リィレンはシェラレラと再度意思を確認する。
「……わ、わかってる……わかってるわよ。シェラ、アタシ達でどうにか繋げよう、絶対に!」
「は、はい。足を引っ張ってしまわないか心配ですが」
「委縮しないの! とかく最初っから全力で……闘刃で一気にカタを付けるからね! 大丈夫、アンタもちゃんと強いんだから自信持ちなさい!」
「ハ、ハイ!」
それでも緊張で固い二人に、エンドは背中をバンバン叩く。
「今更ビビッてんなって! あいつに啖呵きったんだろ? 大丈夫、お前らなら絶対やれる! 俺が保証しといてやるよ!」
「根拠は……?」
「勘さ」
「勘って、あんたねぇ……」
「勘は大事だぞ、うむ」
リィレンはがっくりと肩を落とすが、エンドはわりと真剣だった。
勘というのは無意識下で経験から編み出した予測なのだと思っている為、彼からすれば、絶対ではないけれど充分当てにできるものさしの一つなのだ。
相手は未知数……とはいえ、見た限りではしっかりと実力を出し切れば、問題無く勝てる。
そんな思いを込めてエンドは二人を鼓舞する。
「ロスフェルドとかいう奴に、俺達が実力でここにいるってこと分からせてやろうぜ……まずは一勝。そしたら後は俺がバッチリ決めてやるからさ。頼んだぜ、二人とも」
「……フン、お前の出番は無い。

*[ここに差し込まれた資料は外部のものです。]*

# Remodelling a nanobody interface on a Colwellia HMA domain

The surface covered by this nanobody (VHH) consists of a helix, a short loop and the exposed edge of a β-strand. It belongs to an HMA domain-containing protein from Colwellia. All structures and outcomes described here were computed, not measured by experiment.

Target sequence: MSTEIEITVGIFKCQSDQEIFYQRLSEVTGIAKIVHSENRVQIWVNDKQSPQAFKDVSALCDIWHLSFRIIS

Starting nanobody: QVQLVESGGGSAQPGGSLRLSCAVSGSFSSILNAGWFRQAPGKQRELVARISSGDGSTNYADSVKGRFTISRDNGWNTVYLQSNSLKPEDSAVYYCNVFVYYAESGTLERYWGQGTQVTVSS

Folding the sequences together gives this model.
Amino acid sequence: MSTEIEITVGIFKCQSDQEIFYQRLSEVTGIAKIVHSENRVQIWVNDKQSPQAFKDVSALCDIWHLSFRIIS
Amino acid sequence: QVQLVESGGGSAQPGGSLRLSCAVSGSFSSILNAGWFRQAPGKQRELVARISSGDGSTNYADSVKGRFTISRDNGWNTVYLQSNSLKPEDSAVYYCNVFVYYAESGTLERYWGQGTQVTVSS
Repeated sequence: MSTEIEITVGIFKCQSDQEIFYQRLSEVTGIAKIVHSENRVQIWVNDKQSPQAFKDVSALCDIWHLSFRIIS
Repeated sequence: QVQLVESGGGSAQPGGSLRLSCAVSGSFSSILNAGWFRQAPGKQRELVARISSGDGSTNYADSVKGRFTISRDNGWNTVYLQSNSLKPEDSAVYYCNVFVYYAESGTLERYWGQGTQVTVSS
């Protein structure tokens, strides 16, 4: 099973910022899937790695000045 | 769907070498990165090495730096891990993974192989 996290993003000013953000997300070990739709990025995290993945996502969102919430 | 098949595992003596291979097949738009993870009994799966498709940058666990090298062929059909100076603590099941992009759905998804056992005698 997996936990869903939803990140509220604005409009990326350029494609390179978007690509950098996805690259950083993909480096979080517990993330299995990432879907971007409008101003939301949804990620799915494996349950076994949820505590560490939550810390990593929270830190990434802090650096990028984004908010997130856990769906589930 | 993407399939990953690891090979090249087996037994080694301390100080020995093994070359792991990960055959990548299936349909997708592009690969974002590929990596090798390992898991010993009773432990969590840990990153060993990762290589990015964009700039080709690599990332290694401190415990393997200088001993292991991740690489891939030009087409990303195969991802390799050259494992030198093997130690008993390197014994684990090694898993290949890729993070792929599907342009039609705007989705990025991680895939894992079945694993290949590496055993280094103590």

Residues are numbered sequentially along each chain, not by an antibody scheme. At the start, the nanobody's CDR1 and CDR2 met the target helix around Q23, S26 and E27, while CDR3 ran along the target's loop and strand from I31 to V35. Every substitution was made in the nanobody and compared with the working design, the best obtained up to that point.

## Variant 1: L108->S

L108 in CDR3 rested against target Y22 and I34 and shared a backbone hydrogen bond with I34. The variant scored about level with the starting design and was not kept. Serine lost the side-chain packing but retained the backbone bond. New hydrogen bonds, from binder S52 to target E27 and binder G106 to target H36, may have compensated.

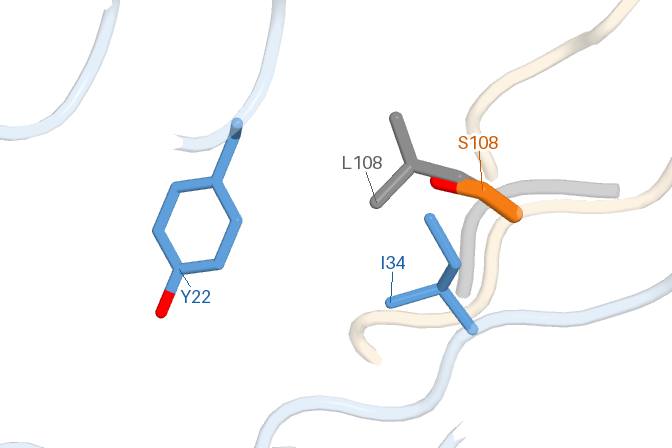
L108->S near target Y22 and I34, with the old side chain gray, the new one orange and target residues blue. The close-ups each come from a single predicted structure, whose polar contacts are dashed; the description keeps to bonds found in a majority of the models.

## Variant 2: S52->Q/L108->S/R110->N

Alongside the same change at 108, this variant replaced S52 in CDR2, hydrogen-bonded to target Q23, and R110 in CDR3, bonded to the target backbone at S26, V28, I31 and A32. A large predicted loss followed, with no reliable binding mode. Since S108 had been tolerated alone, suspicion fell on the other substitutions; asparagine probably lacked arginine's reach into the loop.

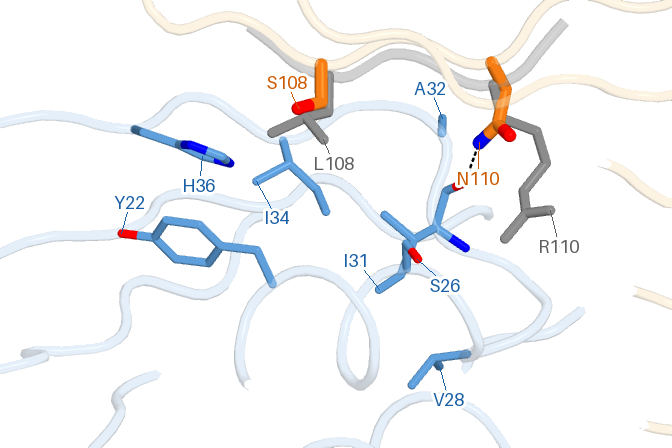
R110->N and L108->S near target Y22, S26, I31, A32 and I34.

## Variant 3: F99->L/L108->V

とっとと場外で寝てろ」
「あんだと、この」
意地の張り合いを始めた二人に毒気を抜かれ、リィレンとシェラレラは微笑み合う。
『そろそろ第二試合が始まりますので、出場者は場内へ移動して下さい』
そんなところに運営委員が試合開始を伝えに来て、リィレンはシェラレラに拳を差し出し、今度はシェラレラもちゃんとそれに応えた。
拳がコツンと合わさる。
「よしっ! 不甲斐ない二人の分まで快勝して絶対に勝負を持ち越させるからそこで安心して見てなさい! シェラ、行こう!」
「が、頑張って来ます!」
天幕が開く。
目を刺す光や観客のざわめき、奥に陣取った対戦相手や観客からの重圧も今は忘れ、二人は胸を張って場内へと歩きだした。